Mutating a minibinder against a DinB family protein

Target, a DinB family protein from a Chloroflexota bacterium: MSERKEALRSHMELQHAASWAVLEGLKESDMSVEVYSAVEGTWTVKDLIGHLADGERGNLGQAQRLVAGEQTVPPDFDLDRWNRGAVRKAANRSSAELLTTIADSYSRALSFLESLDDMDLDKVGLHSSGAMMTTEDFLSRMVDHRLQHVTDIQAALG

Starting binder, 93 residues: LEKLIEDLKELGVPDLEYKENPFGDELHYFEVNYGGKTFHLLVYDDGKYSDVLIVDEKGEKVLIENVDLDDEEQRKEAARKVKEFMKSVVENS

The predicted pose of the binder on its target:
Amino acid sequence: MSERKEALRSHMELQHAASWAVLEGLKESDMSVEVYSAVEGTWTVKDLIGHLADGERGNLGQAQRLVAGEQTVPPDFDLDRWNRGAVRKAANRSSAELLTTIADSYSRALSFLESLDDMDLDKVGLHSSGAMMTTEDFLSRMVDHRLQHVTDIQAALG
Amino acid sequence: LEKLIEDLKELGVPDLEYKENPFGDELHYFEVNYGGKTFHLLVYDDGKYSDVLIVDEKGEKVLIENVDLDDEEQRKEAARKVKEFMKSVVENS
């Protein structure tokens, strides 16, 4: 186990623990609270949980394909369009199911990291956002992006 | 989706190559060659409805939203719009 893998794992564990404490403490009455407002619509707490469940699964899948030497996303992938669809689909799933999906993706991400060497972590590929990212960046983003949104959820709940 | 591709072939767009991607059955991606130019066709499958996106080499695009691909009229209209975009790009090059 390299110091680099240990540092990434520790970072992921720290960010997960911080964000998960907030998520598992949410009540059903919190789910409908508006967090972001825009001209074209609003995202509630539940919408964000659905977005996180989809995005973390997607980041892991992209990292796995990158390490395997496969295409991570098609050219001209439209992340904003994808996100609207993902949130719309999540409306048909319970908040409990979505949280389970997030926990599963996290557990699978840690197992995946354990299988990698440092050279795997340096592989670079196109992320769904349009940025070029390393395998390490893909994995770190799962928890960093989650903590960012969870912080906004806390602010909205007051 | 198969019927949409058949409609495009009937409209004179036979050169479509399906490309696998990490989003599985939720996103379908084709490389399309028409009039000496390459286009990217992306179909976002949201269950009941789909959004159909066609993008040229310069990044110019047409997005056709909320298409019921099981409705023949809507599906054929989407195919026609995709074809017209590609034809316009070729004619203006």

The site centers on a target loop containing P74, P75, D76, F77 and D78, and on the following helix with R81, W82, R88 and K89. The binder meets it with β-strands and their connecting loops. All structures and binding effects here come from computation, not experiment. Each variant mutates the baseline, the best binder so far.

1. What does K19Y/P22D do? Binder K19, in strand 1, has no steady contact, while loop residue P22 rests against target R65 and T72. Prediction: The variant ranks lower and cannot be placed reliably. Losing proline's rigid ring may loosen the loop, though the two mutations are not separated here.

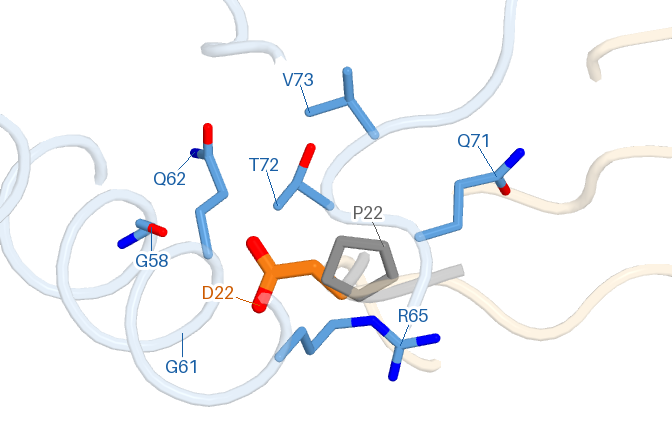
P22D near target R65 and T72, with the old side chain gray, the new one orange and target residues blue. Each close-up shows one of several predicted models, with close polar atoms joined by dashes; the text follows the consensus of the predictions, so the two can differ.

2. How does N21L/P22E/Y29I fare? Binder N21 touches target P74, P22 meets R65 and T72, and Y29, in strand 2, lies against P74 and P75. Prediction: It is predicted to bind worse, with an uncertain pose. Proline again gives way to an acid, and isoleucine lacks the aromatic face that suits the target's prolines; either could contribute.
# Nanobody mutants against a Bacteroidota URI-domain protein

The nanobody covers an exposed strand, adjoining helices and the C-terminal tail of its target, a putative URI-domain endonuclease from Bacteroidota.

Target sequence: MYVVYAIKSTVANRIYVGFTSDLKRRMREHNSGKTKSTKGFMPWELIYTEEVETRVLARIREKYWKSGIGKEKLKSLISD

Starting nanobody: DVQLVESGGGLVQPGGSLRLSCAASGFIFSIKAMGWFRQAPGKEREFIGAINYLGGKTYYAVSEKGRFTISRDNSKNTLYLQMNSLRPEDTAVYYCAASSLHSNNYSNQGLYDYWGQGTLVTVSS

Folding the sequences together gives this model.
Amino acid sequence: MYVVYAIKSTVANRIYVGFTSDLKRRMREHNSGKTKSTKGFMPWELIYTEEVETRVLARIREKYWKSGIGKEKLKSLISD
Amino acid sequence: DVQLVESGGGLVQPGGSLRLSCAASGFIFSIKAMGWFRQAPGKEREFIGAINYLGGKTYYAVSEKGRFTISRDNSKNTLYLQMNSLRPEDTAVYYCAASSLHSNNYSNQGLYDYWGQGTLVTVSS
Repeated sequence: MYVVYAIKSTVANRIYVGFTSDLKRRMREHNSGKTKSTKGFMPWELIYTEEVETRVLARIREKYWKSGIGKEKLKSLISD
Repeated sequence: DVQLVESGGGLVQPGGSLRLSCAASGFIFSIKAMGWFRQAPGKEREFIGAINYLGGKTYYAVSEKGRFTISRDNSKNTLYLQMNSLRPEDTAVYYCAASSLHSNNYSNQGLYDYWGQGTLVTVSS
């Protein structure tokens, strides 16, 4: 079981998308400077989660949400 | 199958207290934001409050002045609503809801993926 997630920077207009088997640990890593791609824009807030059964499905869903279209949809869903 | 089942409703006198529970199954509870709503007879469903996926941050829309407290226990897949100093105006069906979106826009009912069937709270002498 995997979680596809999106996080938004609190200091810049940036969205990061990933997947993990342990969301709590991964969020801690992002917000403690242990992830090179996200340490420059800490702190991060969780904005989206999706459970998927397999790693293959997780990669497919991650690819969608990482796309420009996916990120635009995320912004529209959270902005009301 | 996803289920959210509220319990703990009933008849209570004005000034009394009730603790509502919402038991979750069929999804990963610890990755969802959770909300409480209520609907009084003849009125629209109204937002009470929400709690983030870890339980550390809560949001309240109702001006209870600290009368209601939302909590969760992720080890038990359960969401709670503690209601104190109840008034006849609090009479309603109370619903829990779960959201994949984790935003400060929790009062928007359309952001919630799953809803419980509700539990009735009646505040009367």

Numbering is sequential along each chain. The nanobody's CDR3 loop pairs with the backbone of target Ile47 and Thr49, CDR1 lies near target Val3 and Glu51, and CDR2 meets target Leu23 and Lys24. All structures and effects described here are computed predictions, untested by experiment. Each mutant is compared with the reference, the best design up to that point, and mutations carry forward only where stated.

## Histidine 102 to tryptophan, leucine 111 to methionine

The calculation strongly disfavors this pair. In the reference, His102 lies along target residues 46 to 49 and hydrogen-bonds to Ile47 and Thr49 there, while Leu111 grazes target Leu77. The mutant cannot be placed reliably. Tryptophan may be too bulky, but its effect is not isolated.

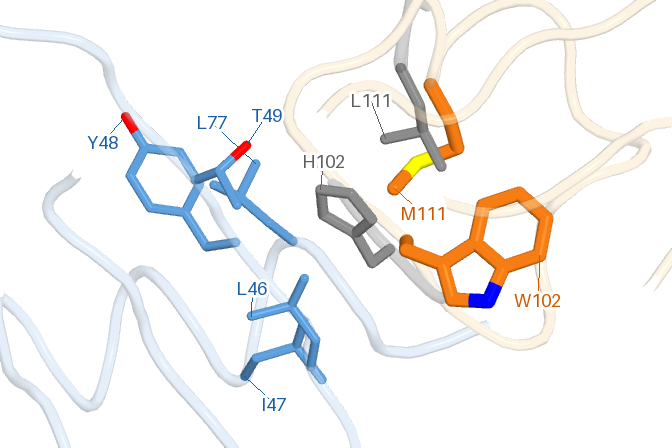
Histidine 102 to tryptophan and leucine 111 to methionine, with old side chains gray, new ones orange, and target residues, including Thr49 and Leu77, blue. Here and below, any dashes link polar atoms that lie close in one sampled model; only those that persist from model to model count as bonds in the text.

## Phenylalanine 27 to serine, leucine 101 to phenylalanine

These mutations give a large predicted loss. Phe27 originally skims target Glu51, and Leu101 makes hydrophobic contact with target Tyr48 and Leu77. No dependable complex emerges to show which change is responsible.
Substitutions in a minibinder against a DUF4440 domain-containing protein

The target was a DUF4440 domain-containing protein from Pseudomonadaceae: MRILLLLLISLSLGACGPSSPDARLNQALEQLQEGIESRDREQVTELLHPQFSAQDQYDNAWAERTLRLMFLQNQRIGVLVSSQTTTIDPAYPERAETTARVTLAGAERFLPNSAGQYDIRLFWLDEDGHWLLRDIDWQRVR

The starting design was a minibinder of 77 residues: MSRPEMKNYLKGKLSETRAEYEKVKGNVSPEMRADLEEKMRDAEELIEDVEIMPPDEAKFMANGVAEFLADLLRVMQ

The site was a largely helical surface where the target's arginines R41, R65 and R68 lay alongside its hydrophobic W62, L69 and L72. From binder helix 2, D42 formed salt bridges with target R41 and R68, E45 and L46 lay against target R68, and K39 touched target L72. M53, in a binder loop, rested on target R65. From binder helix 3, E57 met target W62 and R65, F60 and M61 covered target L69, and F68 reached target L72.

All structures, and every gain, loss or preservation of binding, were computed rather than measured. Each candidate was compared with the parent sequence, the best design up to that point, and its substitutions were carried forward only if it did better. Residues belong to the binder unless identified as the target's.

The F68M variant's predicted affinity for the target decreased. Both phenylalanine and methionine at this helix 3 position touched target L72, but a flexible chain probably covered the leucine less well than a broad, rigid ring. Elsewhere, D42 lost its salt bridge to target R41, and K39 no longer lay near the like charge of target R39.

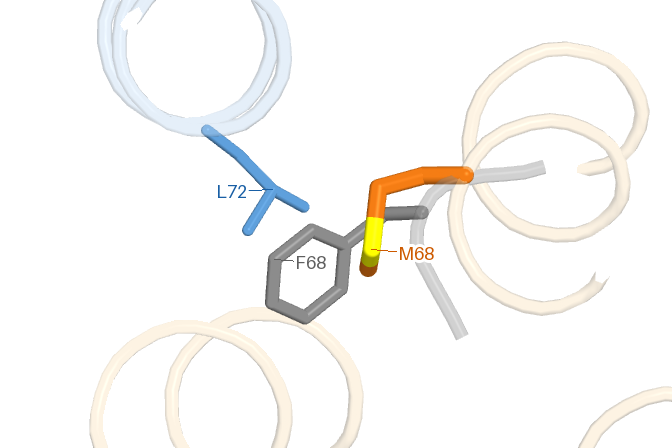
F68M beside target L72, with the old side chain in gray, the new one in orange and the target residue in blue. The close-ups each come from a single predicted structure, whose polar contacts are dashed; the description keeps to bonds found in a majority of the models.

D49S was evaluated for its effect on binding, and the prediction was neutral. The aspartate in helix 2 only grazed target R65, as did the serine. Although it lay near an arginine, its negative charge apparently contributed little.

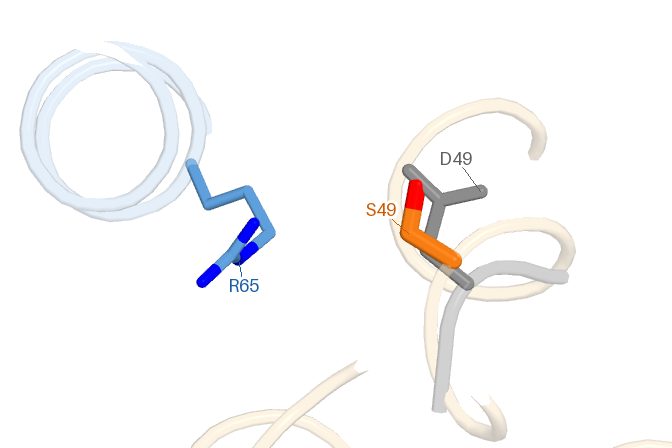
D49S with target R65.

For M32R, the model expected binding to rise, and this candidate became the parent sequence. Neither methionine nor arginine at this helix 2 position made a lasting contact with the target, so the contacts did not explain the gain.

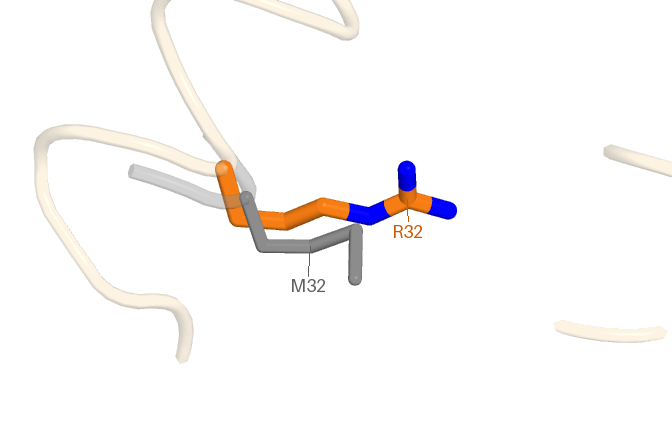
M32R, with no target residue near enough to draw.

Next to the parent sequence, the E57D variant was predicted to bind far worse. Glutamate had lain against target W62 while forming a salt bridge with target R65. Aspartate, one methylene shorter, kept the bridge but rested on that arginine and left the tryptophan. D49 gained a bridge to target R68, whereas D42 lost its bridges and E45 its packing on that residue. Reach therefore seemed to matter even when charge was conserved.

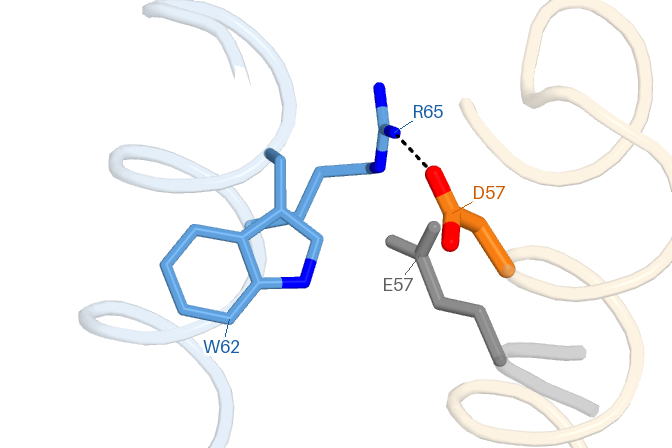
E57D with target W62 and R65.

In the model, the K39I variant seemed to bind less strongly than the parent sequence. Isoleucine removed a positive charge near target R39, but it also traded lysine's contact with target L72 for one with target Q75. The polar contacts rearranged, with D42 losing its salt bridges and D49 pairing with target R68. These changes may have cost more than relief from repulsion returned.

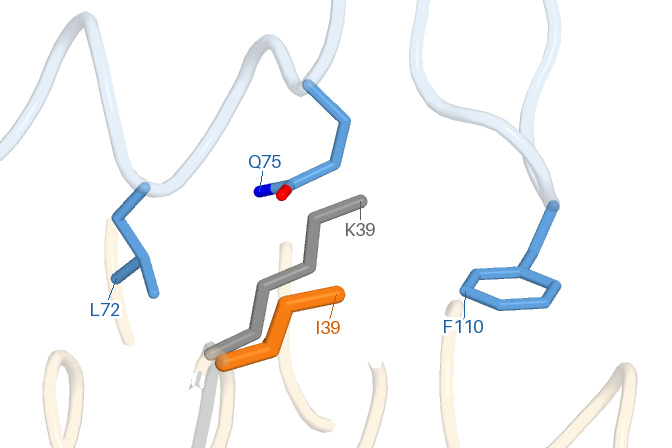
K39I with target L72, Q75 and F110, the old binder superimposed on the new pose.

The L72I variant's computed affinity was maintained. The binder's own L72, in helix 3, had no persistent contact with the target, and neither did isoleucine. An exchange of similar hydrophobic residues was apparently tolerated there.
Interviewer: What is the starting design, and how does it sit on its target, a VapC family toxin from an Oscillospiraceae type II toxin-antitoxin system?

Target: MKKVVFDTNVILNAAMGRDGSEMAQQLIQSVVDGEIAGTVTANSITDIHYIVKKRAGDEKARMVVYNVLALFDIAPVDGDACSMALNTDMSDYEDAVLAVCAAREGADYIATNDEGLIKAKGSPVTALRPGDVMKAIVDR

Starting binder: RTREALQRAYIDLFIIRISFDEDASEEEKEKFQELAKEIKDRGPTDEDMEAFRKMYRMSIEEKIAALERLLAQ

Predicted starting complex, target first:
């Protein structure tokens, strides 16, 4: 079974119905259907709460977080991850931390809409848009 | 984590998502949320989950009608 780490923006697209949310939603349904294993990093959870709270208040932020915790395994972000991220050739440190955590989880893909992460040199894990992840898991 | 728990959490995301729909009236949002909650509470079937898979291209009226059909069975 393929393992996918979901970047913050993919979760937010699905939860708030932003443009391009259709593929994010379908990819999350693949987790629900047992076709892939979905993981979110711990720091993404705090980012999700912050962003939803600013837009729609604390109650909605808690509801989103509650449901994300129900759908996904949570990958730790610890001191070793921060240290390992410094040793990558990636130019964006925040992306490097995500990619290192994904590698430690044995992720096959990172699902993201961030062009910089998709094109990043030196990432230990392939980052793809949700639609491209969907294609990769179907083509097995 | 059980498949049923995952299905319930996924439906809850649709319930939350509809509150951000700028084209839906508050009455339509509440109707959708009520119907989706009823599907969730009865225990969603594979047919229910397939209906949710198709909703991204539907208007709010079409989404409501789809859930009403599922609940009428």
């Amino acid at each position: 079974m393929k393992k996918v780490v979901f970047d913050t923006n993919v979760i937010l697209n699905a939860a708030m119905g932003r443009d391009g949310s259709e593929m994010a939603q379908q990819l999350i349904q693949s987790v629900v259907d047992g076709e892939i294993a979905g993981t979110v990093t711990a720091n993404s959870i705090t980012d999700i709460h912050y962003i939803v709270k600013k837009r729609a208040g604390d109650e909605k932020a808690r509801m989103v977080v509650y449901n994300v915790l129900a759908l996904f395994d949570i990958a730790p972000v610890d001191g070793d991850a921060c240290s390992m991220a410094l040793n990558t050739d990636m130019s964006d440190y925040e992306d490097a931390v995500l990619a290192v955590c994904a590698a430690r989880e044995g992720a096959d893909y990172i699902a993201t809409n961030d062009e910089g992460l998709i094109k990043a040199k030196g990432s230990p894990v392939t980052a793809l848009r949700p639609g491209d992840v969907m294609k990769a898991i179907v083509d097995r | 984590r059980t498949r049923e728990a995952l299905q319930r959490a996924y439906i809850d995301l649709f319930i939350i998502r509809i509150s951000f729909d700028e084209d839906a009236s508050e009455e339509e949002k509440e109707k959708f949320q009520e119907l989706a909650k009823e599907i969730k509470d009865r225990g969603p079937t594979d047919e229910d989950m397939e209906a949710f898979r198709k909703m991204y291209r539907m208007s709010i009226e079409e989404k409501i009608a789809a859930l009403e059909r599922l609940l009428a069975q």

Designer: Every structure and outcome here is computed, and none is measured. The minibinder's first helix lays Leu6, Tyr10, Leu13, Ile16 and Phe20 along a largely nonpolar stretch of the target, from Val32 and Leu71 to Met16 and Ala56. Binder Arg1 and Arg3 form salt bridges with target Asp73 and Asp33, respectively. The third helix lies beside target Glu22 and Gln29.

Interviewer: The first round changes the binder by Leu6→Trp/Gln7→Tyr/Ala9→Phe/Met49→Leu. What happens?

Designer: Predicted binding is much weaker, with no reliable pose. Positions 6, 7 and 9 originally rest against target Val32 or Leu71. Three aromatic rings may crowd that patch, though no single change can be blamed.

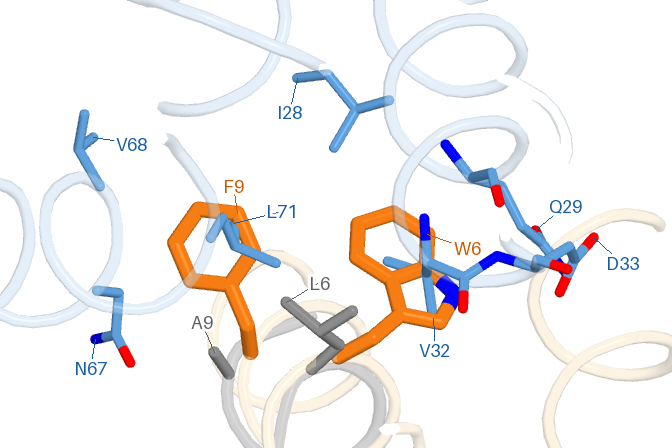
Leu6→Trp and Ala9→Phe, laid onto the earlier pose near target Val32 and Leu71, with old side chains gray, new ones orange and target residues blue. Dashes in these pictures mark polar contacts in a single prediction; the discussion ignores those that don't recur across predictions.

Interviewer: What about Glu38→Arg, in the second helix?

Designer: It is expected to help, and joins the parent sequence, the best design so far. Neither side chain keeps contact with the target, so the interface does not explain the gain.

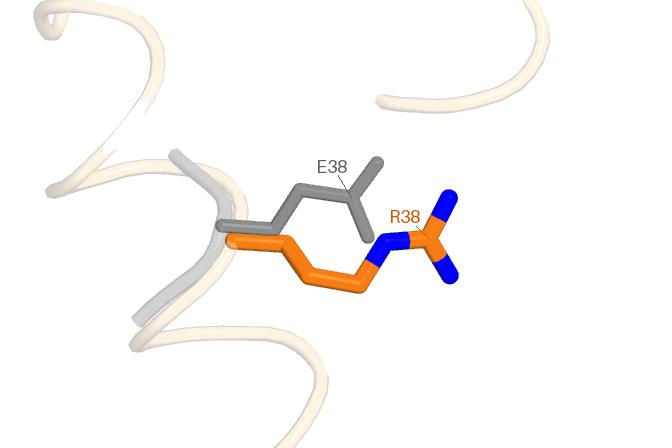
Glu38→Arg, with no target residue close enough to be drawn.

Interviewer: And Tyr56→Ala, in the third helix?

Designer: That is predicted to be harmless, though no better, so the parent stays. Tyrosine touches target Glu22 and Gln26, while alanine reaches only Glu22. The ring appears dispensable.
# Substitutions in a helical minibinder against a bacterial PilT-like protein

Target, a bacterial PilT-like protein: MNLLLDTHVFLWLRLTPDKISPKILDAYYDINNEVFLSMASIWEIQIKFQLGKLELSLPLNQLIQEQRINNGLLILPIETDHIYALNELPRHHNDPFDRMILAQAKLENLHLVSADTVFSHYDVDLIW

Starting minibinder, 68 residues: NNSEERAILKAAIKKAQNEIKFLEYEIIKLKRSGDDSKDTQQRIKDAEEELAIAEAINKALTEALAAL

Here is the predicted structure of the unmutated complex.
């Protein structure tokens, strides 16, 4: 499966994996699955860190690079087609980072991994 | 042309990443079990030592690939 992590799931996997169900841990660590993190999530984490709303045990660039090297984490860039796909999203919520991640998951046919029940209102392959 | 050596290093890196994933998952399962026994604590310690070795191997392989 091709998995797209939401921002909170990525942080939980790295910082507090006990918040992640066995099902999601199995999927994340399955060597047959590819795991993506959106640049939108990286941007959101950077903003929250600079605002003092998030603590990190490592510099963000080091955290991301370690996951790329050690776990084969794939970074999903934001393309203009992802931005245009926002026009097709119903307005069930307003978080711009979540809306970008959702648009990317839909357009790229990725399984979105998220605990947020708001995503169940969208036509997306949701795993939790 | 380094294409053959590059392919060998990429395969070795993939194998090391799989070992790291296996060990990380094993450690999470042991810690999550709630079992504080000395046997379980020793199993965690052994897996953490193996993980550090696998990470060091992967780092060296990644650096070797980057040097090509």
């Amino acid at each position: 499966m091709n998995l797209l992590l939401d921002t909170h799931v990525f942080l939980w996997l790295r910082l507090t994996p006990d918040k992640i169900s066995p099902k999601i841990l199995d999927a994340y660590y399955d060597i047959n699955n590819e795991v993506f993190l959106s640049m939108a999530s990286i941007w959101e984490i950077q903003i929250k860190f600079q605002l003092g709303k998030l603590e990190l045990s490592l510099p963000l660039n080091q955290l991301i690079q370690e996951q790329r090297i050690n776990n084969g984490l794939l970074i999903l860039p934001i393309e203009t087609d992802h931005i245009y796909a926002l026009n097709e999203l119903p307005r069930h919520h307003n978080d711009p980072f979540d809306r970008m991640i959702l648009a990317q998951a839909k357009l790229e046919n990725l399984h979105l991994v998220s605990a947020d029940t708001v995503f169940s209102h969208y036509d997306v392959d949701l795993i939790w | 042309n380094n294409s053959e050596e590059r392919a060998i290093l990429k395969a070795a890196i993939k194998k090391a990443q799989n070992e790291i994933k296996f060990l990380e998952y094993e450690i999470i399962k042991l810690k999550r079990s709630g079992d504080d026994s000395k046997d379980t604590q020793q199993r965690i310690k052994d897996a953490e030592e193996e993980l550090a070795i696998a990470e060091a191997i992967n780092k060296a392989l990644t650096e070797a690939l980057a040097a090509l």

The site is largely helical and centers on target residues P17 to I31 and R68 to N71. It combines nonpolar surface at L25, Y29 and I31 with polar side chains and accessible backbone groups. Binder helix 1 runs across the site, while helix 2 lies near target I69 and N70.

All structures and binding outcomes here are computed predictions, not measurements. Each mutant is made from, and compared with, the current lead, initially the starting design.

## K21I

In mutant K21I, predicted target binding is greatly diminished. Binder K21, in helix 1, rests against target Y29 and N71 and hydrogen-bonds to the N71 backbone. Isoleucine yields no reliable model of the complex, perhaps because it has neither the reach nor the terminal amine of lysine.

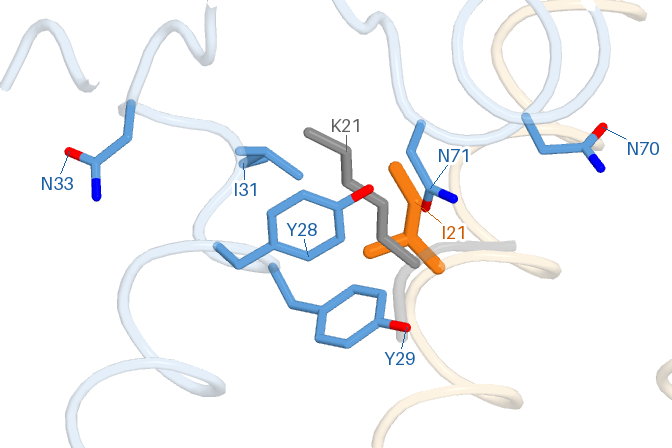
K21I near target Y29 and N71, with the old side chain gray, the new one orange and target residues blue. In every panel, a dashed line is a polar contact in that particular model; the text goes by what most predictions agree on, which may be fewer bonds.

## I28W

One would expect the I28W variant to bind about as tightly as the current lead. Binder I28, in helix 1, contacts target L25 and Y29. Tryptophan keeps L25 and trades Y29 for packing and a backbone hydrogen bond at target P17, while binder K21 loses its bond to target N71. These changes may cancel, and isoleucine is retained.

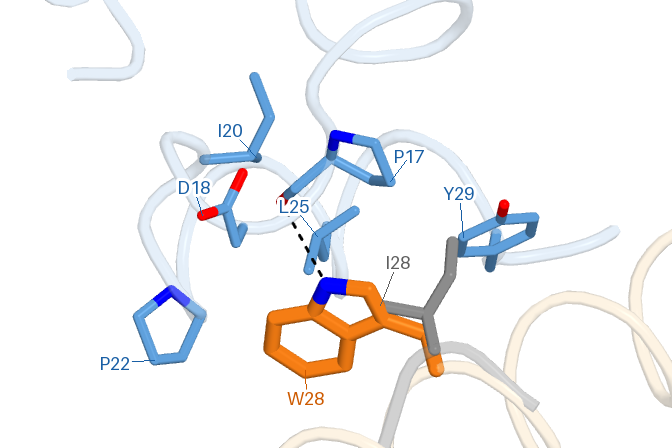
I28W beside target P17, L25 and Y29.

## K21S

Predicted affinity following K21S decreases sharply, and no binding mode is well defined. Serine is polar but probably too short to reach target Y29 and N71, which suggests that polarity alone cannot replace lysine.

■ ■ ■ ■

__Problem requirements__
What lines in the entries above include the string "about"? Return each one.

__Exercise result__
Interviewer: What about Glu38→Arg, in the second helix?
One would expect the I28W variant to bind about as tightly as the current lead. Binder I28, in helix 1, contacts target L25 and Y29. Tryptophan keeps L25 and trades Y29 for packing and a backbone hydrogen bond at target P17, while binder K21 loses its bond to target N71. These changes may cancel, and isoleucine is retained.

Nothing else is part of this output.